───── Source information

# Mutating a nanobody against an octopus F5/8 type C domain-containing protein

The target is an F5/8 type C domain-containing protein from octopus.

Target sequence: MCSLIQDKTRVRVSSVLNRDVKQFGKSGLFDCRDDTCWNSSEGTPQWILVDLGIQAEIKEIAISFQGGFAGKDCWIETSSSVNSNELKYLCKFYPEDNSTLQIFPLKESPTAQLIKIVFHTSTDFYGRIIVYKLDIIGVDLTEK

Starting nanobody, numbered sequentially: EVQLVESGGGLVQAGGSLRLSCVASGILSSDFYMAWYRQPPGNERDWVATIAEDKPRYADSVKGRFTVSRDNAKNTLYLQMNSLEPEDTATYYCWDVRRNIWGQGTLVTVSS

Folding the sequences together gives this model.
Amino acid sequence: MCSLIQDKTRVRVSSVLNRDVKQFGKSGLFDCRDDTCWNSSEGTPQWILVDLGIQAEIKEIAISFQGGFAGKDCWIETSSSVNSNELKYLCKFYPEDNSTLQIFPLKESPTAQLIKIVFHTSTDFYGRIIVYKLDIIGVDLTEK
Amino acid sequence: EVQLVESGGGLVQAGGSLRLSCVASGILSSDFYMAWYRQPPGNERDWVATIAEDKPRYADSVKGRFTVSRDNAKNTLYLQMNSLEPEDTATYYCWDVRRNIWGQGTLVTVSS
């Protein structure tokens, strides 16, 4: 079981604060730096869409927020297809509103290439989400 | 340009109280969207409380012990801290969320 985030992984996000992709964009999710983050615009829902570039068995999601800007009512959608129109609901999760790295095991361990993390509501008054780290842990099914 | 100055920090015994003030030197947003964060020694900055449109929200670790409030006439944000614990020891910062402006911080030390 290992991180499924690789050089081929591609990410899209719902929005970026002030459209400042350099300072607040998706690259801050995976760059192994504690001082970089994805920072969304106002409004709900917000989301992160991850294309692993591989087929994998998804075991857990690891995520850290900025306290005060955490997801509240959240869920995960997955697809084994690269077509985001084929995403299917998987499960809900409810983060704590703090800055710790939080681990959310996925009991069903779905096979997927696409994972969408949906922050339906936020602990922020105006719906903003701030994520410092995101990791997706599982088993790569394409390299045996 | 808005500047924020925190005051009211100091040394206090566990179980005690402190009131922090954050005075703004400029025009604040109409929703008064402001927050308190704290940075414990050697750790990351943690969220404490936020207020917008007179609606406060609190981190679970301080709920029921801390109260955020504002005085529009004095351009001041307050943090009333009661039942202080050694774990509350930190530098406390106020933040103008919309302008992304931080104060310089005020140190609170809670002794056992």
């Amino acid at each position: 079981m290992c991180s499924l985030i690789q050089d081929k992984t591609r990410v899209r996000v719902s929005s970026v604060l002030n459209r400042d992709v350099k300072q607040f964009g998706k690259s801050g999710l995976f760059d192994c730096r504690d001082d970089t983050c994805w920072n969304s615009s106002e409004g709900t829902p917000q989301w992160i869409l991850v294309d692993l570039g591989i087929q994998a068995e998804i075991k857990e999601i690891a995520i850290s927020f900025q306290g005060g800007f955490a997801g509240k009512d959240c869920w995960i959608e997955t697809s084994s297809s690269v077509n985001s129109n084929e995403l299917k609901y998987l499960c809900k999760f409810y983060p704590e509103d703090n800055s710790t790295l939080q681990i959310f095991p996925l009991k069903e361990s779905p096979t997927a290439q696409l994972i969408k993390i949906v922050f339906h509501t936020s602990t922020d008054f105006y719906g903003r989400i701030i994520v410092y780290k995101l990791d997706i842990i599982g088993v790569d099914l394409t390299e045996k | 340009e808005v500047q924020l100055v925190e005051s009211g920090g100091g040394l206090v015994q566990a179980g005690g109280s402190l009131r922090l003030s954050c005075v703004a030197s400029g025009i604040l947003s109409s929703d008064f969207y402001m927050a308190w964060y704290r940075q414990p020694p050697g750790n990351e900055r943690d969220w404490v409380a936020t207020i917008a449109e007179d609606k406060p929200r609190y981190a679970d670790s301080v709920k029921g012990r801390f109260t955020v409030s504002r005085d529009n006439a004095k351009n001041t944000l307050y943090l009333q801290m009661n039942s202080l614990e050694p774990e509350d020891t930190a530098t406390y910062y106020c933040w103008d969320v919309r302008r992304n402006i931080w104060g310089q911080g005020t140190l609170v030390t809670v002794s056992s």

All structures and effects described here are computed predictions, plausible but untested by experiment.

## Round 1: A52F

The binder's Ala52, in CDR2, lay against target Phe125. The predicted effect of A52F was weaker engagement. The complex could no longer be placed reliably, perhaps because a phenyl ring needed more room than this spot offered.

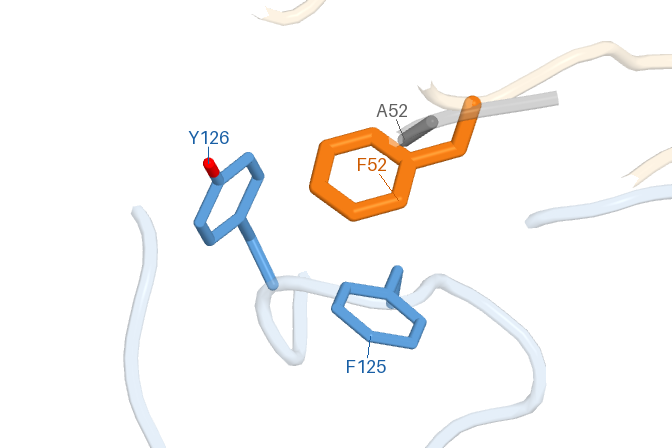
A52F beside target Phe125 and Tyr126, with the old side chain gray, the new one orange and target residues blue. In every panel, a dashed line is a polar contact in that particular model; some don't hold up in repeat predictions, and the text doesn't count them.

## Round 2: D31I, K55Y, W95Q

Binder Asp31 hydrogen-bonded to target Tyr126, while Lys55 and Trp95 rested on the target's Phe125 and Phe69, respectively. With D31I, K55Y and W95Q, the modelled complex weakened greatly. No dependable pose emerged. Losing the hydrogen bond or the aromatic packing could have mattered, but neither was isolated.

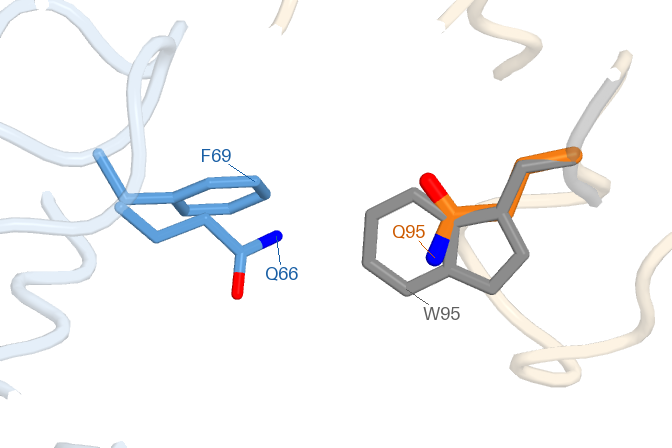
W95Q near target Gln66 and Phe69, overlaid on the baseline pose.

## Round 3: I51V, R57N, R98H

──────────

*Exercise prompt*. Could you repeat exactly the lines from the one containing "The binder's Ala52, in" to the last line of the records, both included, and leave out every picture?

*Result for this task*.
The binder's Ala52, in CDR2, lay against target Phe125. The predicted effect of A52F was weaker engagement. The complex could no longer be placed reliably, perhaps because a phenyl ring needed more room than this spot offered.

A52F beside target Phe125 and Tyr126, with the old side chain gray, the new one orange and target residues blue. In every panel, a dashed line is a polar contact in that particular model; some don't hold up in repeat predictions, and the text doesn't count them.

## Round 2: D31I, K55Y, W95Q

Binder Asp31 hydrogen-bonded to target Tyr126, while Lys55 and Trp95 rested on the target's Phe125 and Phe69, respectively. With D31I, K55Y and W95Q, the modelled complex weakened greatly. No dependable pose emerged. Losing the hydrogen bond or the aromatic packing could have mattered, but neither was isolated.

W95Q near target Gln66 and Phe69, overlaid on the baseline pose.

## Round 3: I51V, R57N, R98H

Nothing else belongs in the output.